The listing below is the input. Say how many of its lines contain "variant", giving the number alone.

--------

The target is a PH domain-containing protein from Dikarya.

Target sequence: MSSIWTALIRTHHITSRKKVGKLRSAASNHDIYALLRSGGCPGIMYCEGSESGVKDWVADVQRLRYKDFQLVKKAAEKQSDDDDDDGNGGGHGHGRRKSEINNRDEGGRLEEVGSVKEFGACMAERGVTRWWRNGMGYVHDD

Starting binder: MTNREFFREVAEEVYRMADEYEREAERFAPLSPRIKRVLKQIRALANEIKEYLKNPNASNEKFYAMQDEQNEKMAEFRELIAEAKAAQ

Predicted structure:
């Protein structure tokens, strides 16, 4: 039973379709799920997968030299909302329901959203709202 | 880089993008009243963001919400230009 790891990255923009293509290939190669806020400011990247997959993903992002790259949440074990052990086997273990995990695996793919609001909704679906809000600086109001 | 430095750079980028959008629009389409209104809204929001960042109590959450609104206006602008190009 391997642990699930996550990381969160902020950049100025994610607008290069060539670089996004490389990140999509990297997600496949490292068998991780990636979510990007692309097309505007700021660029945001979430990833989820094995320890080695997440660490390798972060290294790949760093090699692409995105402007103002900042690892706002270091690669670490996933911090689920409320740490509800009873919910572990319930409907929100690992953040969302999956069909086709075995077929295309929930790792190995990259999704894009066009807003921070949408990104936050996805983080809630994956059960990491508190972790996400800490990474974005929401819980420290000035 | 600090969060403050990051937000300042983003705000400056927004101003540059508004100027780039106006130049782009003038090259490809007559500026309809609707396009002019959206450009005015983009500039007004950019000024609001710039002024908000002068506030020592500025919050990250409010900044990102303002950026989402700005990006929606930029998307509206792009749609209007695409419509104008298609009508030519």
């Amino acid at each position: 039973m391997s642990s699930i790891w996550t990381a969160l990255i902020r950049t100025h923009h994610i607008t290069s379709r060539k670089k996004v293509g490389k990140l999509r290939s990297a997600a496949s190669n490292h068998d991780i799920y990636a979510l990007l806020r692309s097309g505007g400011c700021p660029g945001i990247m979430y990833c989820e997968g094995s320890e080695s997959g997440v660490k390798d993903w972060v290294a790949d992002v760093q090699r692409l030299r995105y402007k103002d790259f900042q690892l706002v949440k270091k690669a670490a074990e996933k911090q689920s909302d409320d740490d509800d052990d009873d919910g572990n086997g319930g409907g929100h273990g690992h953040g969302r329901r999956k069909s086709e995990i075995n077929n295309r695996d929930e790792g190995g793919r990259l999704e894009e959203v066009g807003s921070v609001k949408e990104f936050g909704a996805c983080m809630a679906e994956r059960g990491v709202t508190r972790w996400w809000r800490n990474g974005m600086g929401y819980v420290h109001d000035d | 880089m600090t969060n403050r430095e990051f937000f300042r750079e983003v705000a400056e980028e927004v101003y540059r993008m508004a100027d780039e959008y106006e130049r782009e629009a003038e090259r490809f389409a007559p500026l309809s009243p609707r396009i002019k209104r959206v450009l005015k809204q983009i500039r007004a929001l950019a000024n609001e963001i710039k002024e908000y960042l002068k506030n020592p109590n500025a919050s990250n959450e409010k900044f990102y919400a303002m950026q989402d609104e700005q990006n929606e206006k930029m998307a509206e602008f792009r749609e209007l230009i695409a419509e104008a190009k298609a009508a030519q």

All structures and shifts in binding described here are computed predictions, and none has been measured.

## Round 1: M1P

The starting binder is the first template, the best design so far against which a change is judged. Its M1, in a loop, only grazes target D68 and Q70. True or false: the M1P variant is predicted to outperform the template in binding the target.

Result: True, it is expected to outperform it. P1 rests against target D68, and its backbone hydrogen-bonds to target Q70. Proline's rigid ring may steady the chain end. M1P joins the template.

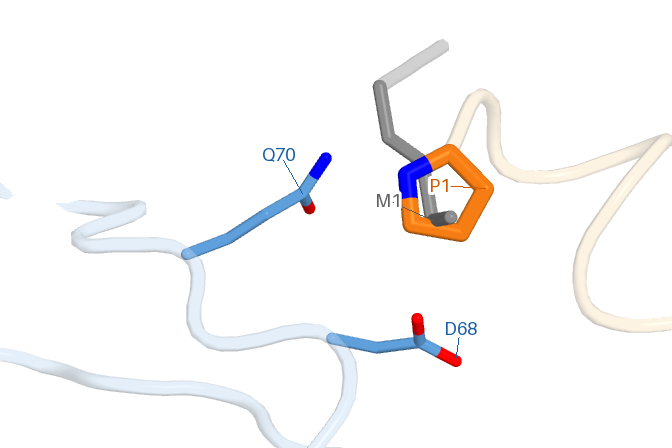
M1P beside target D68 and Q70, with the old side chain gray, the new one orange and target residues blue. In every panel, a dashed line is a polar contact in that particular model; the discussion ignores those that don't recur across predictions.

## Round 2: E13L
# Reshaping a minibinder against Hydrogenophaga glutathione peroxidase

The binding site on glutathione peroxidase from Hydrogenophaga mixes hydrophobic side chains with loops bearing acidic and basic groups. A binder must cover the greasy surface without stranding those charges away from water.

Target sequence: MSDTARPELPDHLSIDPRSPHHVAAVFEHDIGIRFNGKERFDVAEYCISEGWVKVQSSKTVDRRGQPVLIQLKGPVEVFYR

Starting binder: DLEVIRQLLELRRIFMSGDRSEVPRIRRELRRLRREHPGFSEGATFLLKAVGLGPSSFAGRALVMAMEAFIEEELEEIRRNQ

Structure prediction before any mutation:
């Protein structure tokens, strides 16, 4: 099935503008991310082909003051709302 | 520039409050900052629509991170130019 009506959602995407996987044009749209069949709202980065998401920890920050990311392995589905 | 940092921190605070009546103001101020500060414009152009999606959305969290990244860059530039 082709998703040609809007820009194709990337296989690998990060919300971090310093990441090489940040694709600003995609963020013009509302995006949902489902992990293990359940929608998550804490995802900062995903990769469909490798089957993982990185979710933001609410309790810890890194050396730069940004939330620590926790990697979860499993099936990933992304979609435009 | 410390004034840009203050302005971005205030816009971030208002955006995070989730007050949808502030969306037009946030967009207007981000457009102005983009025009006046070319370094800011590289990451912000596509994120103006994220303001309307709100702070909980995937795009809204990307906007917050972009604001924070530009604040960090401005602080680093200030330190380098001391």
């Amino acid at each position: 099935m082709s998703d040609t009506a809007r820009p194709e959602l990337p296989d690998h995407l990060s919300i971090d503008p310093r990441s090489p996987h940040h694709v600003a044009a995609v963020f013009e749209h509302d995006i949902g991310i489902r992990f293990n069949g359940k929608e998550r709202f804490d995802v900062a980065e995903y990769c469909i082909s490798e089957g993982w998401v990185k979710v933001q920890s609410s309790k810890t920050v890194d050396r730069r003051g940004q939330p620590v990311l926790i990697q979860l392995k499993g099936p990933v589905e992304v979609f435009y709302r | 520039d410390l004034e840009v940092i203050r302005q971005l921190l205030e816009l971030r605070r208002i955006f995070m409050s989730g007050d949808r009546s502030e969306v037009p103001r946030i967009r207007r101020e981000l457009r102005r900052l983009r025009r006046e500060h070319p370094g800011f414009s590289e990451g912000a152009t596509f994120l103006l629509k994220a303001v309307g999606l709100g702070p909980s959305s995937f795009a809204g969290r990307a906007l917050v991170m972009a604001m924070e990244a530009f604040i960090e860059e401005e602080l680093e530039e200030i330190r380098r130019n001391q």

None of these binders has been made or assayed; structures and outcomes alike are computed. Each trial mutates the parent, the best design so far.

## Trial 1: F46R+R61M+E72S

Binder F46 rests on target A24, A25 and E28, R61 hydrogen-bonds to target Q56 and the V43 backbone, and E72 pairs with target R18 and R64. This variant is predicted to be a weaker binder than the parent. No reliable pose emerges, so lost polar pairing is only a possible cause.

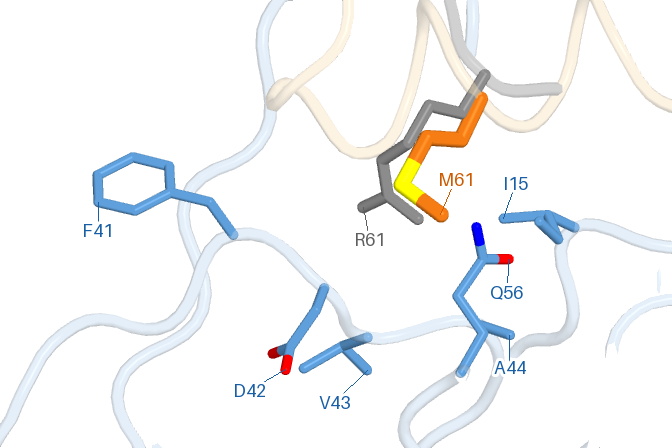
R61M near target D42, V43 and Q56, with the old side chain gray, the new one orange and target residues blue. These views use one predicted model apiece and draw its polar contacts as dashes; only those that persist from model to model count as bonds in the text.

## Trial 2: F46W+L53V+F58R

--------

## YOUR SOLUTION
2